Have you ever seen poverty before?” my friend Danny said, staring out from the tuk-tuk as we arrived at the familiar hubbub of Boeung Keng Kong market.
Before I could reply he slung a tattooed arm around my shoulder and squeezed my arm.
“I have ,” he said. “On the way to the Killing Fields.” He proceeded to riff on the complicated dynamics of Phnom Penh, where he had spent all of two days.
I’d spent the past week with Danny – or Danoo, as he bizarrely insisted Cambodians call him because he thought it sounded more Khmer – and had now got a hang of his body language: “Don’t speak, babe,” his arm-squeeze said. “Let me continue my pithy commentary. I’m the teacher – you, the student.”
Too tired to start up again, I muttered to myself and slunk back into the musky softness of his Beer Lao T-shirt.

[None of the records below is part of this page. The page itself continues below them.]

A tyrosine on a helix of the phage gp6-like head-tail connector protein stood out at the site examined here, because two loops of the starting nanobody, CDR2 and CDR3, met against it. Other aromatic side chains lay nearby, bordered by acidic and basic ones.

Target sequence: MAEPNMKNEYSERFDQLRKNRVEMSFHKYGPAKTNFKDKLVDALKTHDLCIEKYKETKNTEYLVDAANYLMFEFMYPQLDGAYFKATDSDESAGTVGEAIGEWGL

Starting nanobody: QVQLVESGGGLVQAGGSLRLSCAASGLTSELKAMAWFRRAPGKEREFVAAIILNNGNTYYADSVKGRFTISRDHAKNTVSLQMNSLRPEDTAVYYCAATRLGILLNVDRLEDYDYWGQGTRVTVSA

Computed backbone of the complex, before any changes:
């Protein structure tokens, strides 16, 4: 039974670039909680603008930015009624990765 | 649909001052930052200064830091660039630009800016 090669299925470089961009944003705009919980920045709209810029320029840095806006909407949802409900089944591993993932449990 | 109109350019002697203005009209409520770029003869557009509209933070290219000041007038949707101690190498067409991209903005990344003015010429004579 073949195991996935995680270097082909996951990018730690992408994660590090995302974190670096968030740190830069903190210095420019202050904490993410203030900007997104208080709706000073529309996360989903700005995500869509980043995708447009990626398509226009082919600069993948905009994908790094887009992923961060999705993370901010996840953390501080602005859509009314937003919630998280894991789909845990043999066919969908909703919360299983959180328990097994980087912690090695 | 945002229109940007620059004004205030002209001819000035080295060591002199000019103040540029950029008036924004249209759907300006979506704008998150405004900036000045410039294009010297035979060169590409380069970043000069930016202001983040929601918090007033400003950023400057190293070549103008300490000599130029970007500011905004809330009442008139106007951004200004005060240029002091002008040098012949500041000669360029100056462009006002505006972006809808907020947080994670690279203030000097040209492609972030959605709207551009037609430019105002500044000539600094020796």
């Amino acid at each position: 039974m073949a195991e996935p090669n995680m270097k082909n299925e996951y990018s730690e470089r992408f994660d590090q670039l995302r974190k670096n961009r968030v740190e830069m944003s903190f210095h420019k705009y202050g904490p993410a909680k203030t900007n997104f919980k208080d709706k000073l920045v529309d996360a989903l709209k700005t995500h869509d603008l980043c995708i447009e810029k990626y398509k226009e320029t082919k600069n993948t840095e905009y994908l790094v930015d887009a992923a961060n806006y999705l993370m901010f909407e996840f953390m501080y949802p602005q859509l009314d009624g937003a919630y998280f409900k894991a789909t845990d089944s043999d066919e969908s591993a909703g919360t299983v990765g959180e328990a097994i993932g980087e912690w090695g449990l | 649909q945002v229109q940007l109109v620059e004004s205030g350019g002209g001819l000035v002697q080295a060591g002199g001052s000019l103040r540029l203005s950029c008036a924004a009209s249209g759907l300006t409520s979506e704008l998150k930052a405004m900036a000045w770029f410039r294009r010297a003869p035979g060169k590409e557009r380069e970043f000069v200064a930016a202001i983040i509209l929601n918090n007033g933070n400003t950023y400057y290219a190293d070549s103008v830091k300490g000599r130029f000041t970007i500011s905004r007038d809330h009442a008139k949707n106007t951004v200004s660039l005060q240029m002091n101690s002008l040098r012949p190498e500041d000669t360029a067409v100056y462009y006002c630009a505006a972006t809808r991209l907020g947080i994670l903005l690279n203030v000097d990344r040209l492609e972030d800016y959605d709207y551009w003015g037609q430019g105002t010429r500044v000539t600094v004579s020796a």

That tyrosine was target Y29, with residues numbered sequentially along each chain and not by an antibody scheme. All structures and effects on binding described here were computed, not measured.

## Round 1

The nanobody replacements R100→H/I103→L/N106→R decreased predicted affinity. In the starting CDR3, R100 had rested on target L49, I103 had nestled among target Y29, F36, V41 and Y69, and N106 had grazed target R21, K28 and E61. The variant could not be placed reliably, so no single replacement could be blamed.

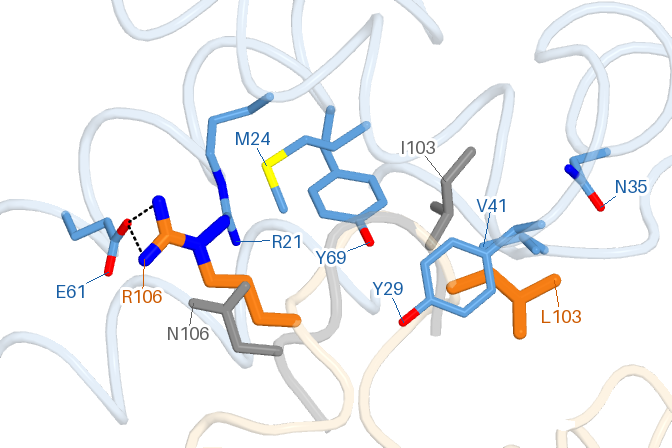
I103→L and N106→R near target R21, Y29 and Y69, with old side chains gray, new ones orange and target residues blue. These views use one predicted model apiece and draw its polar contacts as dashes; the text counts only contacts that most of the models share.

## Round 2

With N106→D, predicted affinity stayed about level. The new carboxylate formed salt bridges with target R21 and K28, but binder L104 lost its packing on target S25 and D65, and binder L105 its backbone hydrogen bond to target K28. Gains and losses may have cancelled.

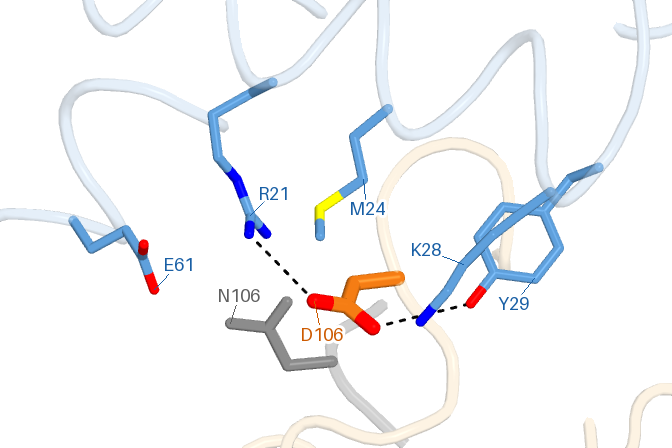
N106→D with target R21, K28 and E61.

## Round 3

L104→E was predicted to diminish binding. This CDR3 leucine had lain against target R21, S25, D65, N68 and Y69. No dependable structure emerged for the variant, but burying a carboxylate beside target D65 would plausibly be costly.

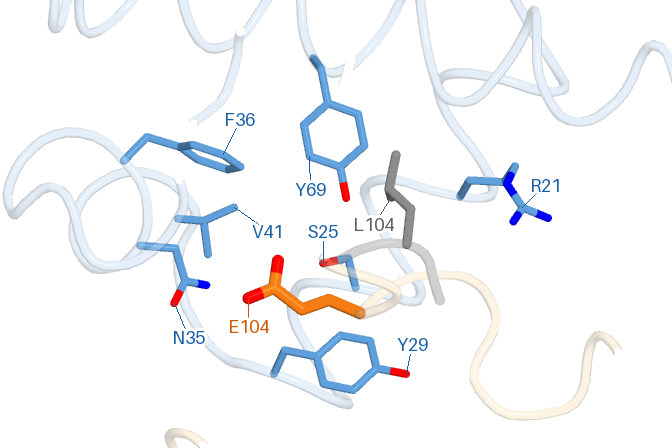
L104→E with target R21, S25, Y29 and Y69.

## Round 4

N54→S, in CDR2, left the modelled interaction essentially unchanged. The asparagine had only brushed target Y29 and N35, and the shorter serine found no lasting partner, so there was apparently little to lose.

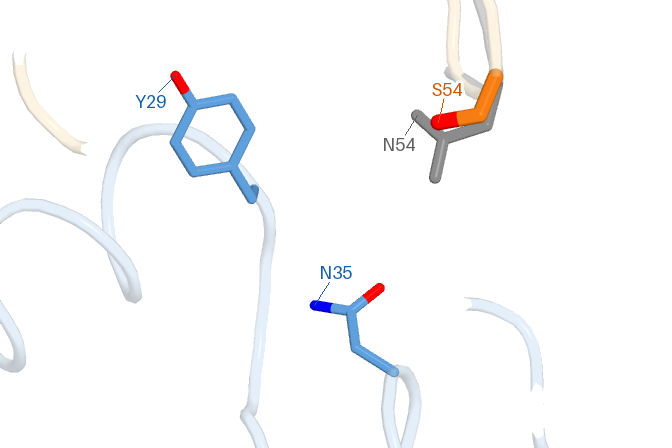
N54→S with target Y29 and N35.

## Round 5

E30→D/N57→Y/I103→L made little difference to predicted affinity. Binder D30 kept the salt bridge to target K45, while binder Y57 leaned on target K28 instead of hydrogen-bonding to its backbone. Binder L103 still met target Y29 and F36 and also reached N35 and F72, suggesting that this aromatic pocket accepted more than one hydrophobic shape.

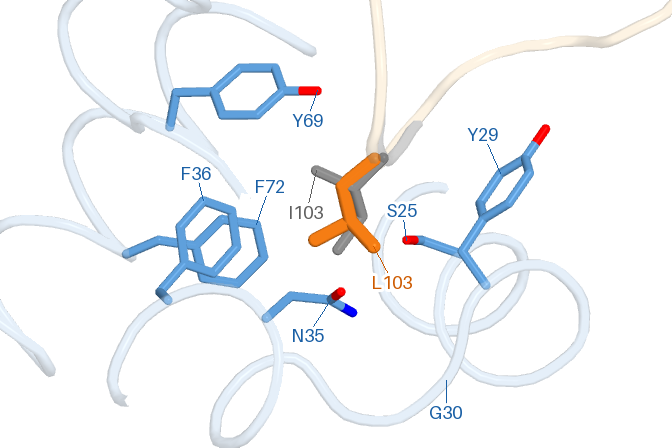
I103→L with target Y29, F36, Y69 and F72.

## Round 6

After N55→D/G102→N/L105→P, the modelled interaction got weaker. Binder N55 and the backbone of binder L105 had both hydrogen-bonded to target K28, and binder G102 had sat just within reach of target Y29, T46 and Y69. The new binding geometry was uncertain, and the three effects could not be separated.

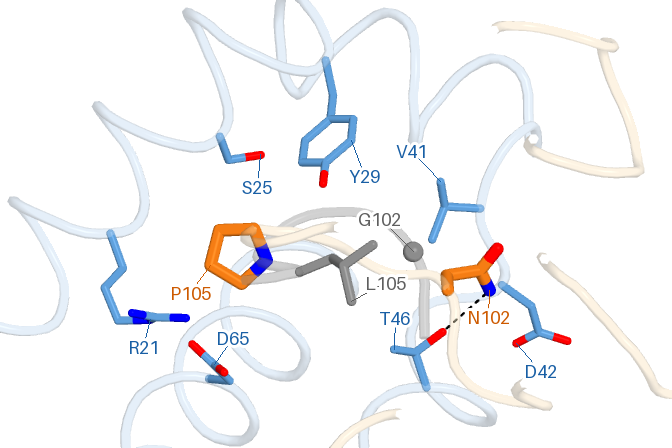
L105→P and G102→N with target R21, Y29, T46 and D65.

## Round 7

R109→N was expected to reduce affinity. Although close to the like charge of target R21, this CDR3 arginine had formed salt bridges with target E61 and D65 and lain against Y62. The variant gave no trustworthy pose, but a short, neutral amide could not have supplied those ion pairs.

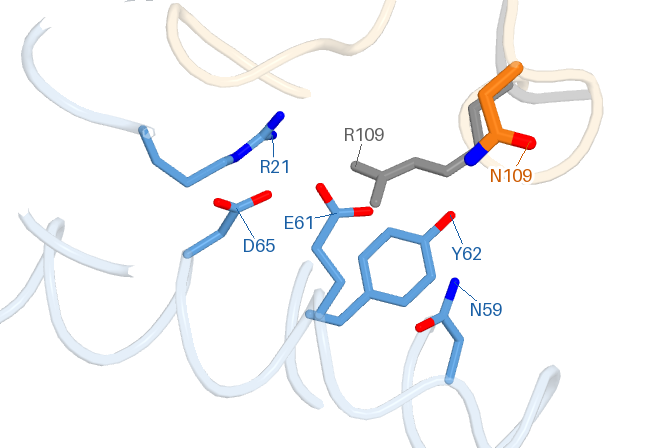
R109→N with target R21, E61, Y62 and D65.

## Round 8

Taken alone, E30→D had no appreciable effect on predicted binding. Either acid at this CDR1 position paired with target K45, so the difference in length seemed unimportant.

Fortunately, Danoo was impervious to eye-rolls and sarcasm – tools of the trade for an impatient cynic like me – so I could discretely let off steam while the next daft thing popped out of his mouth.
Why was I in a tuk-tuk with this know-it-all backpacker, accepting his shoulder squeezes?
We had met just before I was about to leave my home country to settle here – a classic mutual rebound: much sex and blinkered lust, each caught up with how different the other was to our ex.
We parted on the promise that he would visit me in Cambodia.
Four months later, not only had I agreed to put him up in my home in Phnom Penh, I had tacitly agreed to have sex with him for the duration of his stay – or so I worried in the days before he arrived.
When he finally did turn up at my door, surprisingly light of luggage and brimming with travelling stories, I was filled with a sinking feeling: the attraction had died, on my part at least.
“Hey,” he said casually, and unpacked his bag to fish out a gift. It was a box of organic muesli, minus a bowlful or two.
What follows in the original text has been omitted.